Thermal inertias of pebble-pile comet 67P/Churyumov-Gerasimenko

TL;DR

This study estimates the thermal inertias of comet 67P/Churyumov-Gerasimenko to infer that its building blocks are cm- to dm-sized pebbles, supporting the idea of planetesimal formation through pebble accretion.

Contribution

It provides a novel calculation of thermal inertias and skin depths linking comet surface data to pebble sizes, advancing understanding of comet and planetesimal formation.

Findings

Thermal inertias are consistent with cm- to dm-sized pebbles.

Supports hierarchical dust aggregate model of comet surface.

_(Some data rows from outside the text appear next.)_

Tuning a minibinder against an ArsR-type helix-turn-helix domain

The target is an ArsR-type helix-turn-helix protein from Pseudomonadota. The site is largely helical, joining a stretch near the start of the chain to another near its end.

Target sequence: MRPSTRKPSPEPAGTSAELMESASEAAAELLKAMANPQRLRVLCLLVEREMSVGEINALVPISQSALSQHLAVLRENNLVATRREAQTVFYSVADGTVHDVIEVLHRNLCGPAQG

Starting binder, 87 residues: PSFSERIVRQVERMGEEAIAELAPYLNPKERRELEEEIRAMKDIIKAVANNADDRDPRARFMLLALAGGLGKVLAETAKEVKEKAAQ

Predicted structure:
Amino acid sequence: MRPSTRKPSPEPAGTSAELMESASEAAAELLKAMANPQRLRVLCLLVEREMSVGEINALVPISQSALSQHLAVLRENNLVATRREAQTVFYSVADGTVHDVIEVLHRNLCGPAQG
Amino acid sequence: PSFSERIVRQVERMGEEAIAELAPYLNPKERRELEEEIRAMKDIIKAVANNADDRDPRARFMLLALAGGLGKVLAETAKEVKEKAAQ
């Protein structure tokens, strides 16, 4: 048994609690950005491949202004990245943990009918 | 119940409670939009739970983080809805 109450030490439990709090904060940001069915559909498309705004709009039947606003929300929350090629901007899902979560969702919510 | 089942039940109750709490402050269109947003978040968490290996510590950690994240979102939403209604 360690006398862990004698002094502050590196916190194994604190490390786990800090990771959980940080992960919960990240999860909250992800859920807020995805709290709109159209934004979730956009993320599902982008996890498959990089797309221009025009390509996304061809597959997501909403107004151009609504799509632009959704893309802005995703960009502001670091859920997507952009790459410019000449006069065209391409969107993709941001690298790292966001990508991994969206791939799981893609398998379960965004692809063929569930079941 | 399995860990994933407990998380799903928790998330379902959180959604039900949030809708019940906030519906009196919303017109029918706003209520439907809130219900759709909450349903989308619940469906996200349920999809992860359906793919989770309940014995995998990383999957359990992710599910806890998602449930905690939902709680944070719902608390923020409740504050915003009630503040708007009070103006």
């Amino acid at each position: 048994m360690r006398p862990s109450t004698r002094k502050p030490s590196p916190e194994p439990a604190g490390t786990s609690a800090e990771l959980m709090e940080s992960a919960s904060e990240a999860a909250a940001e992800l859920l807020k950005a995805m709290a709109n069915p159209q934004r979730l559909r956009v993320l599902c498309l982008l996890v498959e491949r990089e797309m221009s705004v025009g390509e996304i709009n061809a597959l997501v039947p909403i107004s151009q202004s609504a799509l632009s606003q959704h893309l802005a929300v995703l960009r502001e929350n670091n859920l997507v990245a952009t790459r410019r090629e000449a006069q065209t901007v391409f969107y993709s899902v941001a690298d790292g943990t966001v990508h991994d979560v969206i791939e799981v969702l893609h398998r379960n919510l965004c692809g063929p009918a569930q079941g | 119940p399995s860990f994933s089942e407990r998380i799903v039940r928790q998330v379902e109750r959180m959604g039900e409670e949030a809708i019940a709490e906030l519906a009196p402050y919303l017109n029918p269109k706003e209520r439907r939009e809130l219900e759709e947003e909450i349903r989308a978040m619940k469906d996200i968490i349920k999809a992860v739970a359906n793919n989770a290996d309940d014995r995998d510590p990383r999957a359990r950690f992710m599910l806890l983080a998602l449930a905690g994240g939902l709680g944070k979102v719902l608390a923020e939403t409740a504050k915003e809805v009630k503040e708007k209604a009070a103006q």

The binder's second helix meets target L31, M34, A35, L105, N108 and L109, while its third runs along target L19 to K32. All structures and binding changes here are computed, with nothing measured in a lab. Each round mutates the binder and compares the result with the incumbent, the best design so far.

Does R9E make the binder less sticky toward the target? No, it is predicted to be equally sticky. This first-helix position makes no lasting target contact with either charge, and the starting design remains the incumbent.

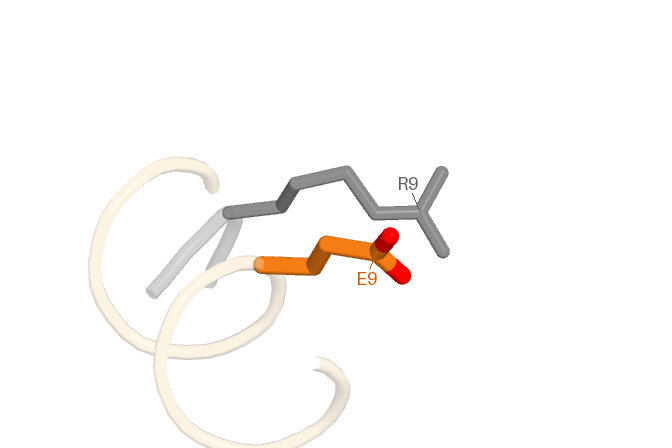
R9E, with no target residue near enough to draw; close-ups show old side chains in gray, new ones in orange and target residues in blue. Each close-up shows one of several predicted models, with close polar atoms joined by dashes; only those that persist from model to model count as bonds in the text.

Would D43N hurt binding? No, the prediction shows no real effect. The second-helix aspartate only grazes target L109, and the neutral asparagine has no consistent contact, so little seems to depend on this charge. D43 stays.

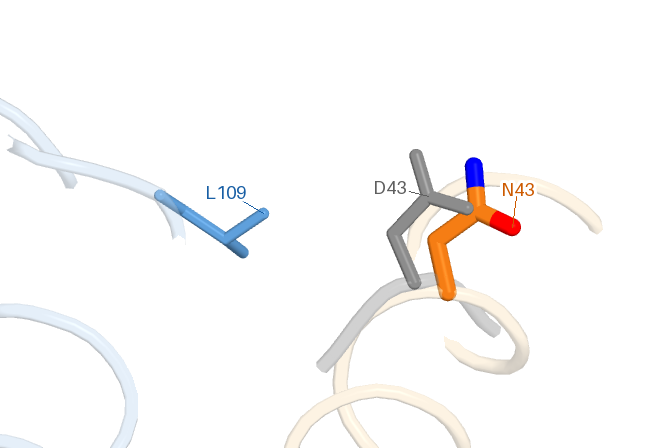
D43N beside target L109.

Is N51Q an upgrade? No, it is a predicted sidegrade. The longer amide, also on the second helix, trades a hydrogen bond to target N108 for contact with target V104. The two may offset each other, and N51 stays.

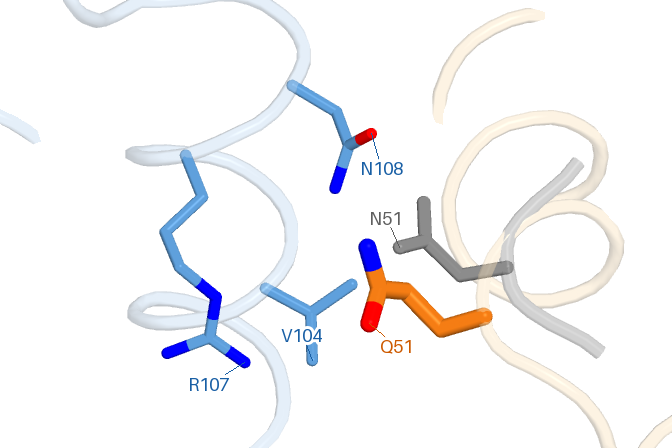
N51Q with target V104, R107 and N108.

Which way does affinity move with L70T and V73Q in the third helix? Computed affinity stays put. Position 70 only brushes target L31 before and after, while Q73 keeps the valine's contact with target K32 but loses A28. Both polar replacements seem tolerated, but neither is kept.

Indicates formation of icy planetesimals via pebble accretion.

Abstract

The Rosetta mission to comet 67P/Churyumov-Gerasimenko has provided new data to better understand what comets are made of. The weak tensile strength of the cometary surface materials suggests that the comet is a hierarchical dust aggregate formed through gravitational collapse of a bound clump of small dust aggregates so-called ``pebbles'' in the gaseous solar nebula. Since pebbles are the building blocks of comets, which are the survivors of planetesimals in the solar nebula, estimating the size of pebbles using a combination of thermal observations and numerical calculations is of great importance to understand the planet formation in the outer solar system. In this study, we calculated the thermal inertias and thermal skin depths of the hierarchical aggregates of pebbles, for both diurnal and orbital variations of the temperature. We found that the thermal inertias of the comet 67P/Churyumov-Gerasimenko are consistent with the hierarchical aggregate of cm- to dm-sized pebbles. Our findings indicate that the icy planetesimals may have formed via accretion of cm- to dm-sized pebbles in the solar nebula.